Problem to solve: In the records, find every line with the word "against" and copy it out.

Supplied records:
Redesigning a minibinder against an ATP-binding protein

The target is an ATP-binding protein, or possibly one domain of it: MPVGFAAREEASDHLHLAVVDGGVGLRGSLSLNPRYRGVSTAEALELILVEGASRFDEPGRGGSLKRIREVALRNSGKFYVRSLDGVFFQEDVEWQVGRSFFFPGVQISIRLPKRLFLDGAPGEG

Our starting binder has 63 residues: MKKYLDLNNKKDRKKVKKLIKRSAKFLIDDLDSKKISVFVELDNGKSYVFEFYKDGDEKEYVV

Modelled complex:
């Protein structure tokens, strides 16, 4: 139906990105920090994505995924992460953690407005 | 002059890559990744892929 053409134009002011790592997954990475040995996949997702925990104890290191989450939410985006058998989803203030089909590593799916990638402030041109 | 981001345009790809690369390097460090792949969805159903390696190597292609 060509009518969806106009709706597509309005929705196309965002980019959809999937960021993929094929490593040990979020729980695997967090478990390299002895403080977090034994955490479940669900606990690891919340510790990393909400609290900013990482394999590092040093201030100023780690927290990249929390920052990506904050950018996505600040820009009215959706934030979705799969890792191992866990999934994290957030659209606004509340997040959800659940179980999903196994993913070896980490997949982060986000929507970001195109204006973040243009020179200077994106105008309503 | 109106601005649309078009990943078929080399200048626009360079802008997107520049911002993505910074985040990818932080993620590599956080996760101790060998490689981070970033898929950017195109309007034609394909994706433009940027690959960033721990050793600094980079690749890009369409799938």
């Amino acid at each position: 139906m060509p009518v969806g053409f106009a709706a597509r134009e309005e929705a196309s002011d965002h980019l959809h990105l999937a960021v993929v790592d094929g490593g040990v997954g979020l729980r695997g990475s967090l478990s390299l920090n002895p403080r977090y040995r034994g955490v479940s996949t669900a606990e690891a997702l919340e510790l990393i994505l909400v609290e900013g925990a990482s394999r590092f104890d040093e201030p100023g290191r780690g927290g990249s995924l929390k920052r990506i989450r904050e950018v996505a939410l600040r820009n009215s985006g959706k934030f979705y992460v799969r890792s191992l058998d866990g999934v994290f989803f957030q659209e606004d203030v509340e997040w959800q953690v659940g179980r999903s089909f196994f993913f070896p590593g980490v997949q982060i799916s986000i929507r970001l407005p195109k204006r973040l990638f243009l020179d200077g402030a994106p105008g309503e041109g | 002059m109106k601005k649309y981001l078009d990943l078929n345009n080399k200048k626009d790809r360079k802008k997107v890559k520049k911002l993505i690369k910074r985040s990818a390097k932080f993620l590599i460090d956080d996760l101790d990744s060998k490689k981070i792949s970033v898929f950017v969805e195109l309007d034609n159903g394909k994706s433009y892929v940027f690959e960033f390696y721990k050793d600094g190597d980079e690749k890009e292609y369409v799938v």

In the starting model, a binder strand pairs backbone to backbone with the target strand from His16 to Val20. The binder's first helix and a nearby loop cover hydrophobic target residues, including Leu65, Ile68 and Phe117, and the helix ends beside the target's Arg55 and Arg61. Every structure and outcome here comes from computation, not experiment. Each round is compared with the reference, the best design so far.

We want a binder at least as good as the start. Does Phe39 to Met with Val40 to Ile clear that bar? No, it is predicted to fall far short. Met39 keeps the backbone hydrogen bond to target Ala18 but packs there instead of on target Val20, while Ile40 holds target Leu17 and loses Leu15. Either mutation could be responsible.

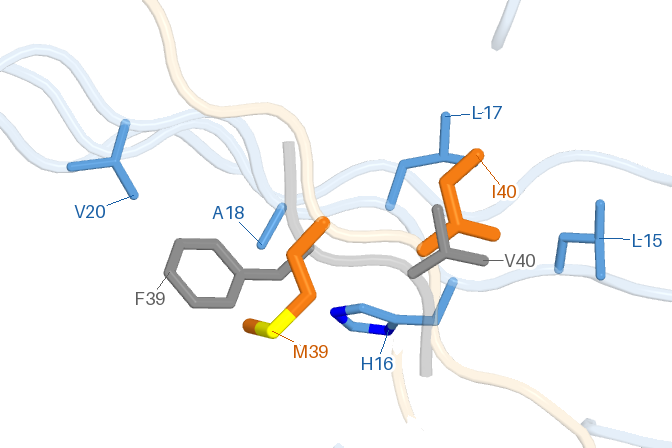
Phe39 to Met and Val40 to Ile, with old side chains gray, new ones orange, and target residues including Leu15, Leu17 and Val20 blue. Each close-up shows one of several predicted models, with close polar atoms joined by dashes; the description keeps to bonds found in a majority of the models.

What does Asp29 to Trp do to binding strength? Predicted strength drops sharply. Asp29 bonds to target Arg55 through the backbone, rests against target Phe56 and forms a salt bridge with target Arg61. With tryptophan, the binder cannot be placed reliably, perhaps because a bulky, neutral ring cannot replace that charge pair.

Answer to the problem:
Redesigning a minibinder against an ATP-binding protein
What does Asp29 to Trp do to binding strength? Predicted strength drops sharply. Asp29 bonds to target Arg55 through the backbone, rests against target Phe56 and forms a salt bridge with target Arg61. With tryptophan, the binder cannot be placed reliably, perhaps because a bulky, neutral ring cannot replace that charge pair.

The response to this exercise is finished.